Directions: Without including any picture, copy the entries that follow word for word.

(Records from a data source)
****************
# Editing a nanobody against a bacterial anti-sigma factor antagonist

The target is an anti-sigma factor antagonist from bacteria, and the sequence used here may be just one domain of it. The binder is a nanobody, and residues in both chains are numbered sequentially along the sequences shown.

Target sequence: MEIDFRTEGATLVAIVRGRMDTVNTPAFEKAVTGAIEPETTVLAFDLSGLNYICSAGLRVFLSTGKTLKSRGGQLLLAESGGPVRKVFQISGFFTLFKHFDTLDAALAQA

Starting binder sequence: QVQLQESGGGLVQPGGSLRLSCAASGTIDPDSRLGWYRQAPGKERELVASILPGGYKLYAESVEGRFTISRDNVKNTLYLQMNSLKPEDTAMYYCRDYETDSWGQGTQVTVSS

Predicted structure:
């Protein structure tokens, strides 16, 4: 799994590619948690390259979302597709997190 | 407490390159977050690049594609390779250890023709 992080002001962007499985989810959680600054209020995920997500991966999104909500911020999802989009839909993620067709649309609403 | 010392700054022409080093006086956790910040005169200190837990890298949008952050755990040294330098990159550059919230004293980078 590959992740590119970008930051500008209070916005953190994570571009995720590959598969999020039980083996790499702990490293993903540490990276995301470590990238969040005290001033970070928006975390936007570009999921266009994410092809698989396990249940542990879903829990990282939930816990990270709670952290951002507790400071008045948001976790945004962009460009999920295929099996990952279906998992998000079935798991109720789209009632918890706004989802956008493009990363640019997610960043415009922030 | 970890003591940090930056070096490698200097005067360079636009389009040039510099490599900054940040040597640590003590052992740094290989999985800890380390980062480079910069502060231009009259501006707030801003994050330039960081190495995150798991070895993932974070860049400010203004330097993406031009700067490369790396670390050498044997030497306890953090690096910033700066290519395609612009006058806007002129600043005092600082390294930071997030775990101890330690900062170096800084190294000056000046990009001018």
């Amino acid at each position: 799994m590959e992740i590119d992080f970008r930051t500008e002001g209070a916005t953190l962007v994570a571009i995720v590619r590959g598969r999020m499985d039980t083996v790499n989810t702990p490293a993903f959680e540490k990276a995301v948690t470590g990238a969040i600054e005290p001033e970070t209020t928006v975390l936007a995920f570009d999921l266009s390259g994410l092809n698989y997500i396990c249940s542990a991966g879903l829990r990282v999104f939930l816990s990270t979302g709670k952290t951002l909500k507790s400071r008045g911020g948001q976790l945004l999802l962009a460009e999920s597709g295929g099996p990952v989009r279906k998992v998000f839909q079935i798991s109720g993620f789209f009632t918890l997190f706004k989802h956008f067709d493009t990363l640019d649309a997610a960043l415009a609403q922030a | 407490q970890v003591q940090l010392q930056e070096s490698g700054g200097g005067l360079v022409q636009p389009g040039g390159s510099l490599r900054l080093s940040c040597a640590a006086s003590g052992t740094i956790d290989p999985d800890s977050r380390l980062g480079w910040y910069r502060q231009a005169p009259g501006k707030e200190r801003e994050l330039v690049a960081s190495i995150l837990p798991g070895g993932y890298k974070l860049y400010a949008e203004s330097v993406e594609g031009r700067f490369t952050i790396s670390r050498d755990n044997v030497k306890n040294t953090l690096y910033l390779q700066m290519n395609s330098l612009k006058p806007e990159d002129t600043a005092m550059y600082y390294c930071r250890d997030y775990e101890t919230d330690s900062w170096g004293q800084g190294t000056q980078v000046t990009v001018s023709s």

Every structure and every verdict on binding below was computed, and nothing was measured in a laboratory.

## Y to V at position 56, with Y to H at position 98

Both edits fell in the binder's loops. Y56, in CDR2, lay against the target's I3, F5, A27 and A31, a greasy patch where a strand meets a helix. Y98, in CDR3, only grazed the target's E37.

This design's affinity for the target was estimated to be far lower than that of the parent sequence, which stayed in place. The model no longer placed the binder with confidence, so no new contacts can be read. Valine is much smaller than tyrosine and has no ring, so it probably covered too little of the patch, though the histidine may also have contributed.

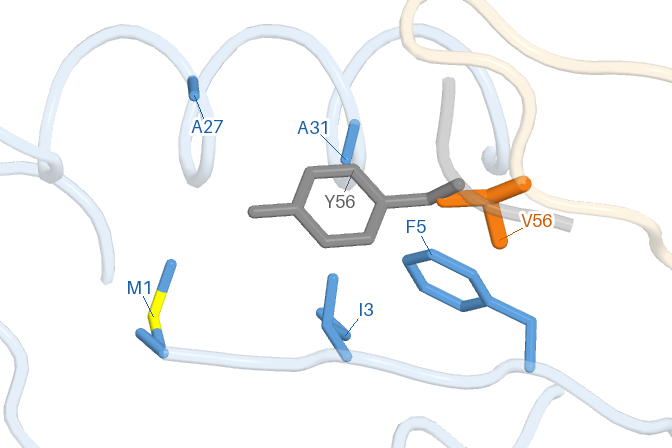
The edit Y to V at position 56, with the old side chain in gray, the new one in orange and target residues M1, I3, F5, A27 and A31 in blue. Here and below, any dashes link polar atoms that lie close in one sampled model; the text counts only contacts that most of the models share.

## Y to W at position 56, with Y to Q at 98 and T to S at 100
****************
Answer for the task:
# Editing a nanobody against a bacterial anti-sigma factor antagonist

The target is an anti-sigma factor antagonist from bacteria, and the sequence used here may be just one domain of it. The binder is a nanobody, and residues in both chains are numbered sequentially along the sequences shown.

Target sequence: MEIDFRTEGATLVAIVRGRMDTVNTPAFEKAVTGAIEPETTVLAFDLSGLNYICSAGLRVFLSTGKTLKSRGGQLLLAESGGPVRKVFQISGFFTLFKHFDTLDAALAQA

Starting binder sequence: QVQLQESGGGLVQPGGSLRLSCAASGTIDPDSRLGWYRQAPGKERELVASILPGGYKLYAESVEGRFTISRDNVKNTLYLQMNSLKPEDTAMYYCRDYETDSWGQGTQVTVSS

Predicted structure:
């Protein structure tokens, strides 16, 4: 799994590619948690390259979302597709997190 | 407490390159977050690049594609390779250890023709 992080002001962007499985989810959680600054209020995920997500991966999104909500911020999802989009839909993620067709649309609403 | 010392700054022409080093006086956790910040005169200190837990890298949008952050755990040294330098990159550059919230004293980078 590959992740590119970008930051500008209070916005953190994570571009995720590959598969999020039980083996790499702990490293993903540490990276995301470590990238969040005290001033970070928006975390936007570009999921266009994410092809698989396990249940542990879903829990990282939930816990990270709670952290951002507790400071008045948001976790945004962009460009999920295929099996990952279906998992998000079935798991109720789209009632918890706004989802956008493009990363640019997610960043415009922030 | 970890003591940090930056070096490698200097005067360079636009389009040039510099490599900054940040040597640590003590052992740094290989999985800890380390980062480079910069502060231009009259501006707030801003994050330039960081190495995150798991070895993932974070860049400010203004330097993406031009700067490369790396670390050498044997030497306890953090690096910033700066290519395609612009006058806007002129600043005092600082390294930071997030775990101890330690900062170096800084190294000056000046990009001018």
């Amino acid at each position: 799994m590959e992740i590119d992080f970008r930051t500008e002001g209070a916005t953190l962007v994570a571009i995720v590619r590959g598969r999020m499985d039980t083996v790499n989810t702990p490293a993903f959680e540490k990276a995301v948690t470590g990238a969040i600054e005290p001033e970070t209020t928006v975390l936007a995920f570009d999921l266009s390259g994410l092809n698989y997500i396990c249940s542990a991966g879903l829990r990282v999104f939930l816990s990270t979302g709670k952290t951002l909500k507790s400071r008045g911020g948001q976790l945004l999802l962009a460009e999920s597709g295929g099996p990952v989009r279906k998992v998000f839909q079935i798991s109720g993620f789209f009632t918890l997190f706004k989802h956008f067709d493009t990363l640019d649309a997610a960043l415009a609403q922030a | 407490q970890v003591q940090l010392q930056e070096s490698g700054g200097g005067l360079v022409q636009p389009g040039g390159s510099l490599r900054l080093s940040c040597a640590a006086s003590g052992t740094i956790d290989p999985d800890s977050r380390l980062g480079w910040y910069r502060q231009a005169p009259g501006k707030e200190r801003e994050l330039v690049a960081s190495i995150l837990p798991g070895g993932y890298k974070l860049y400010a949008e203004s330097v993406e594609g031009r700067f490369t952050i790396s670390r050498d755990n044997v030497k306890n040294t953090l690096y910033l390779q700066m290519n395609s330098l612009k006058p806007e990159d002129t600043a005092m550059y600082y390294c930071r250890d997030y775990e101890t919230d330690s900062w170096g004293q800084g190294t000056q980078v000046t990009v001018s023709s």

Every structure and every verdict on binding below was computed, and nothing was measured in a laboratory.

## Y to V at position 56, with Y to H at position 98

Both edits fell in the binder's loops. Y56, in CDR2, lay against the target's I3, F5, A27 and A31, a greasy patch where a strand meets a helix. Y98, in CDR3, only grazed the target's E37.

This design's affinity for the target was estimated to be far lower than that of the parent sequence, which stayed in place. The model no longer placed the binder with confidence, so no new contacts can be read. Valine is much smaller than tyrosine and has no ring, so it probably covered too little of the patch, though the histidine may also have contributed.

The edit Y to V at position 56, with the old side chain in gray, the new one in orange and target residues M1, I3, F5, A27 and A31 in blue. Here and below, any dashes link polar atoms that lie close in one sampled model; the text counts only contacts that most of the models share.

## Y to W at position 56, with Y to Q at 98 and T to S at 100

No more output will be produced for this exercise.